• [PROBLEM DESCRIPTION]: If a line in the entries contains the word "variant", list it.

Recorded data:

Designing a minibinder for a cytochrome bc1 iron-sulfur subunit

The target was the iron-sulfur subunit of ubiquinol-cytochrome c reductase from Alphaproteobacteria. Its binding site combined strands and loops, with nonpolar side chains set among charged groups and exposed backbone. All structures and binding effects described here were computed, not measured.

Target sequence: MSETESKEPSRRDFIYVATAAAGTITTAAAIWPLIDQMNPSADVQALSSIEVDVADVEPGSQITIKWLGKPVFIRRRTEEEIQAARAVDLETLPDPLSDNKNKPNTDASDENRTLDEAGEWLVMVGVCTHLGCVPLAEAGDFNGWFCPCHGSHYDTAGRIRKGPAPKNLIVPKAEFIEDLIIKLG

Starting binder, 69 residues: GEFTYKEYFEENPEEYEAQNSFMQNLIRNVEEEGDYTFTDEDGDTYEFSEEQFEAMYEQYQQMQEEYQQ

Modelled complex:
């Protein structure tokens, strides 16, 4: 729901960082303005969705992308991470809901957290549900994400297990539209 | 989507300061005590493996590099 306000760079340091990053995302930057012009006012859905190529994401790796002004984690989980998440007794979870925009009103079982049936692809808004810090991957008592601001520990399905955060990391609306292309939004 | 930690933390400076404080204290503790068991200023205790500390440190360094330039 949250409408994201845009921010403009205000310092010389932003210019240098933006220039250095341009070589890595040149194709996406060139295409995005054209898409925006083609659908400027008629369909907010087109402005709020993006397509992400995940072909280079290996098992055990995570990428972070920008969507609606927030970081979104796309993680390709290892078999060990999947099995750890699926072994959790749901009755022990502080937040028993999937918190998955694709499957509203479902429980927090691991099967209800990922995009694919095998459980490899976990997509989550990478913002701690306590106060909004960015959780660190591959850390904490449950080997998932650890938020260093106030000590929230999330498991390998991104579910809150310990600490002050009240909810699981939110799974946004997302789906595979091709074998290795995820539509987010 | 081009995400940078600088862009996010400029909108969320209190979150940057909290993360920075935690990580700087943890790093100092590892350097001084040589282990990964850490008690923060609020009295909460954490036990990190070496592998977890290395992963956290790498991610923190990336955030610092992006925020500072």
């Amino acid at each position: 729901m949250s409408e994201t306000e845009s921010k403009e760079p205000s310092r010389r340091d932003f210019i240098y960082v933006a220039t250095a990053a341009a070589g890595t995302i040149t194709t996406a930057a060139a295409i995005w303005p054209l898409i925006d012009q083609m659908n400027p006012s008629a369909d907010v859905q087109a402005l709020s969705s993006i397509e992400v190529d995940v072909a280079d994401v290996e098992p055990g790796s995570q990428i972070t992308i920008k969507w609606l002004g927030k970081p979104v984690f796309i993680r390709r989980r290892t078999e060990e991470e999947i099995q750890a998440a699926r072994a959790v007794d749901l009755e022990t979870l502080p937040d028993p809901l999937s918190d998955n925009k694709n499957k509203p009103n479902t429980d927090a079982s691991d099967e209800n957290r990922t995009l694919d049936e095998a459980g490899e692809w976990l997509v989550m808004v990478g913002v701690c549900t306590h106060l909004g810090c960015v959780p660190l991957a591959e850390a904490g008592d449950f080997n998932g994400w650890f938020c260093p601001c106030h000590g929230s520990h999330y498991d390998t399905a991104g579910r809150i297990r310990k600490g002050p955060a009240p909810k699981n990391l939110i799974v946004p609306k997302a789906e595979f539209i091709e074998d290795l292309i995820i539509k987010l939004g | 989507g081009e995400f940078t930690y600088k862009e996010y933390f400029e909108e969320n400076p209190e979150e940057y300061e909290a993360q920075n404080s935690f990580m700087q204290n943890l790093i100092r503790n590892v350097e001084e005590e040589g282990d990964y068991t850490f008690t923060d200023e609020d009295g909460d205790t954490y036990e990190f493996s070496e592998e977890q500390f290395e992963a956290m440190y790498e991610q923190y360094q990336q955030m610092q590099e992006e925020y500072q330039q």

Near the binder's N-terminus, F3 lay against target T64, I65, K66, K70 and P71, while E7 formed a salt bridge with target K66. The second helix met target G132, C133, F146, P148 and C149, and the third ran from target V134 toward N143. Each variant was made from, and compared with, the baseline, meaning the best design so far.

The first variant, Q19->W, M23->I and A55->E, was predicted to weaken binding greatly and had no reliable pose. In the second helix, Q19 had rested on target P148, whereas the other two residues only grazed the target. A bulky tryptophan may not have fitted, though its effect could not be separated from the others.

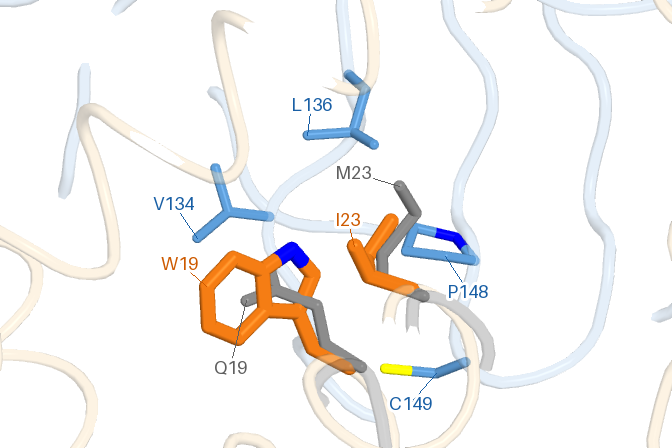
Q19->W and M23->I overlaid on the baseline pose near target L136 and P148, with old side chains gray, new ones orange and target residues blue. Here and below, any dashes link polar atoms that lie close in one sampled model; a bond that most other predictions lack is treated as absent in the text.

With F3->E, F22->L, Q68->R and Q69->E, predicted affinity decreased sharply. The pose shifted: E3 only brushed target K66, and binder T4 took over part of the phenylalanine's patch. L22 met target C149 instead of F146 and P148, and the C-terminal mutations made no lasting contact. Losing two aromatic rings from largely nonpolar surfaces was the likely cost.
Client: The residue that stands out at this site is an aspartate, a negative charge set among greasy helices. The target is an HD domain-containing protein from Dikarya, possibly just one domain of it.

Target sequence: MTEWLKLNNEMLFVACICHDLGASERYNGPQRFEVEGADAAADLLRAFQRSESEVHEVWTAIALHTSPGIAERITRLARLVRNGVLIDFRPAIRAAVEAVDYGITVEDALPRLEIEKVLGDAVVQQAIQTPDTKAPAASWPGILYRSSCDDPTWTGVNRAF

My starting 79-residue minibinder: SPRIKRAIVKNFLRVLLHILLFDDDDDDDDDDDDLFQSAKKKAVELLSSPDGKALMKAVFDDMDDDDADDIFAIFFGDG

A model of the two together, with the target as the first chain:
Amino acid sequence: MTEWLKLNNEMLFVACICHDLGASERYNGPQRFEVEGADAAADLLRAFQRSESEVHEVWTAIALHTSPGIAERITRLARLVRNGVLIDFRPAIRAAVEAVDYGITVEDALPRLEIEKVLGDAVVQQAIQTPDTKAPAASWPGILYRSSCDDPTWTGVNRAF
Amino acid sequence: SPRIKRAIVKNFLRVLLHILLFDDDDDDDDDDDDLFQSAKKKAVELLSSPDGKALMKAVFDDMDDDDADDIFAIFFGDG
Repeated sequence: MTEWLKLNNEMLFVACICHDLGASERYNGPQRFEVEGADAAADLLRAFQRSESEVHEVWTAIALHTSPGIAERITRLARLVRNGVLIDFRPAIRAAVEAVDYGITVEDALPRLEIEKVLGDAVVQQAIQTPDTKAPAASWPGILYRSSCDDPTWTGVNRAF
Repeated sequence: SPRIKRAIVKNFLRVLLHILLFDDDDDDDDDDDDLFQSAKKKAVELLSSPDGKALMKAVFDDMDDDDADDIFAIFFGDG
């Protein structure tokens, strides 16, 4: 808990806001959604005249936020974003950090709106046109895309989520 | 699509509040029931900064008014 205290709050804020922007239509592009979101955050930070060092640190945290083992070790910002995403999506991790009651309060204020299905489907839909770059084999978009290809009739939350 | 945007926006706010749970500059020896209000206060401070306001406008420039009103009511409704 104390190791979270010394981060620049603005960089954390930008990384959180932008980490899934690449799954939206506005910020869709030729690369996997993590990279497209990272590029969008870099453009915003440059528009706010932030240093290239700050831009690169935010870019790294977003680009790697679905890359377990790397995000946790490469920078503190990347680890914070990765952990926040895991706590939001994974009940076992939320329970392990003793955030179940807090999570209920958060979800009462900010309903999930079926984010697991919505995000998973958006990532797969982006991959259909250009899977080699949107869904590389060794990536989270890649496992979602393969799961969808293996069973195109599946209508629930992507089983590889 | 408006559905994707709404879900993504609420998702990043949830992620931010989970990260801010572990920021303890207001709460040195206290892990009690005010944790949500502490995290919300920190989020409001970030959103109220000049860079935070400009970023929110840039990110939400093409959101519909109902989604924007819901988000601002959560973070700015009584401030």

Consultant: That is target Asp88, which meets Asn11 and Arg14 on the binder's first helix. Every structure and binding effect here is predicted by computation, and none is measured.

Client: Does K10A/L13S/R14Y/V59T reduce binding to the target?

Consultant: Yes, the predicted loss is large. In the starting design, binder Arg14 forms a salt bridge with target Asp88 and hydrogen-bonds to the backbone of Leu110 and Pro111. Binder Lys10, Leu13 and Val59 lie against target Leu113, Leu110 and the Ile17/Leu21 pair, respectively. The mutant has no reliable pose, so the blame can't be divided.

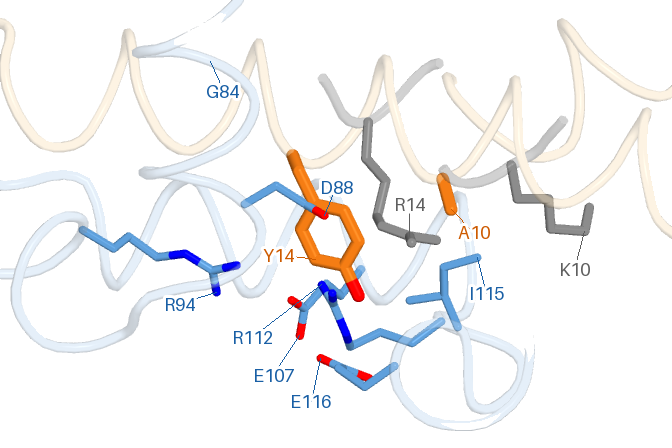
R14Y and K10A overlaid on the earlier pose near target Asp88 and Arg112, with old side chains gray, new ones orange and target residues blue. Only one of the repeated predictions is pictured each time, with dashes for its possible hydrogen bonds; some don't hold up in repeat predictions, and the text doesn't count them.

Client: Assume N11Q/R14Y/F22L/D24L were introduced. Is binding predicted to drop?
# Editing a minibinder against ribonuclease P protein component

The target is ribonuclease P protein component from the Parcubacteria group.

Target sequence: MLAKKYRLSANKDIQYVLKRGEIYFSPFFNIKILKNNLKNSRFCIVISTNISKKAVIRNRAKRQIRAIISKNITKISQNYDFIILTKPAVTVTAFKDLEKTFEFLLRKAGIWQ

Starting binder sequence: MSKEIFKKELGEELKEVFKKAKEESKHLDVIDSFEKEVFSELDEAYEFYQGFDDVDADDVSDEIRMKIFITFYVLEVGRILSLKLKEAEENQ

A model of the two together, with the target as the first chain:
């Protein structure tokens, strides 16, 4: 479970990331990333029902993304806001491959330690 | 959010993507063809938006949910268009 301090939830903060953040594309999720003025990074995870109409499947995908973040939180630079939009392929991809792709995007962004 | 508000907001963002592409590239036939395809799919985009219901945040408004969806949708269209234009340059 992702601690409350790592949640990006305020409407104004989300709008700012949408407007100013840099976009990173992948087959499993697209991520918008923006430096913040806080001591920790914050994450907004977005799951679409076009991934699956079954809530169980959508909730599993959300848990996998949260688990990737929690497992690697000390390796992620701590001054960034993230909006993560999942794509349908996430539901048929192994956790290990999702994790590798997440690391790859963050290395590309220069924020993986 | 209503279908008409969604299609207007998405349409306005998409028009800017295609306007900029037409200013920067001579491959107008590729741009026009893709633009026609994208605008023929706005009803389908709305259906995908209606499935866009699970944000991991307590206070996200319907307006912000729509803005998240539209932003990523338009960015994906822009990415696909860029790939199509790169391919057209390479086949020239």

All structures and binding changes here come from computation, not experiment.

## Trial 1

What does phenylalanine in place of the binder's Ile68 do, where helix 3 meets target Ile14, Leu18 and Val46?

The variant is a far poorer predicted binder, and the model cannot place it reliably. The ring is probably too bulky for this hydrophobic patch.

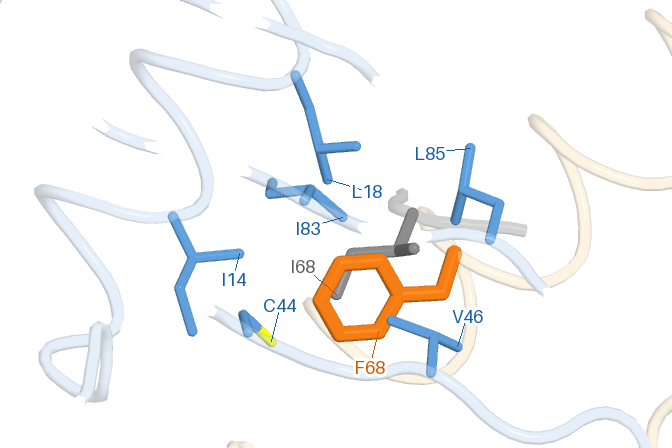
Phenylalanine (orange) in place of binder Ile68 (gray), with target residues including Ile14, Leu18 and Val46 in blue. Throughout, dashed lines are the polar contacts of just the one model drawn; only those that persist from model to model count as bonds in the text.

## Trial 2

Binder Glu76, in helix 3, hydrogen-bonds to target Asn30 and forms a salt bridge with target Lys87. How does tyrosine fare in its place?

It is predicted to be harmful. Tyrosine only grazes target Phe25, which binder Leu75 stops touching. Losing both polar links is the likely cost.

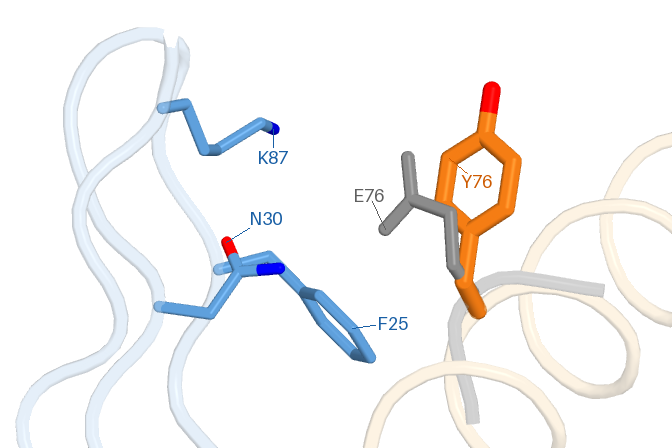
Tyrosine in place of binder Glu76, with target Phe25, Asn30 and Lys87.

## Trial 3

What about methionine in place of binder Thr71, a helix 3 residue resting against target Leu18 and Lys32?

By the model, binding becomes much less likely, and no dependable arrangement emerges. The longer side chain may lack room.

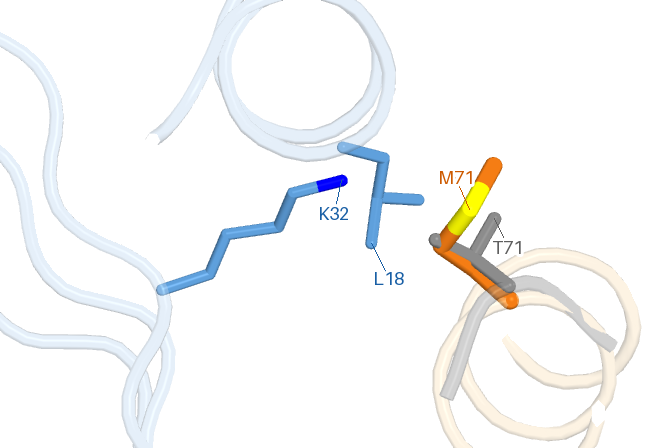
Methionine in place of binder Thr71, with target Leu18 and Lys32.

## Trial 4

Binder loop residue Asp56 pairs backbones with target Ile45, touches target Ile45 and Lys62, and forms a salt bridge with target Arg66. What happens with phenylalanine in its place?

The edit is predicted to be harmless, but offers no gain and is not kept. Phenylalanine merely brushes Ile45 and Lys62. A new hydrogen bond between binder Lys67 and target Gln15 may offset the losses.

• [EXERCISE OUTPUT]:
Near the binder's N-terminus, F3 lay against target T64, I65, K66, K70 and P71, while E7 formed a salt bridge with target K66. The second helix met target G132, C133, F146, P148 and C149, and the third ran from target V134 toward N143. Each variant was made from, and compared with, the baseline, meaning the best design so far.
The first variant, Q19->W, M23->I and A55->E, was predicted to weaken binding greatly and had no reliable pose. In the second helix, Q19 had rested on target P148, whereas the other two residues only grazed the target. A bulky tryptophan may not have fitted, though its effect could not be separated from the others.
The variant is a far poorer predicted binder, and the model cannot place it reliably. The ring is probably too bulky for this hydrophobic patch.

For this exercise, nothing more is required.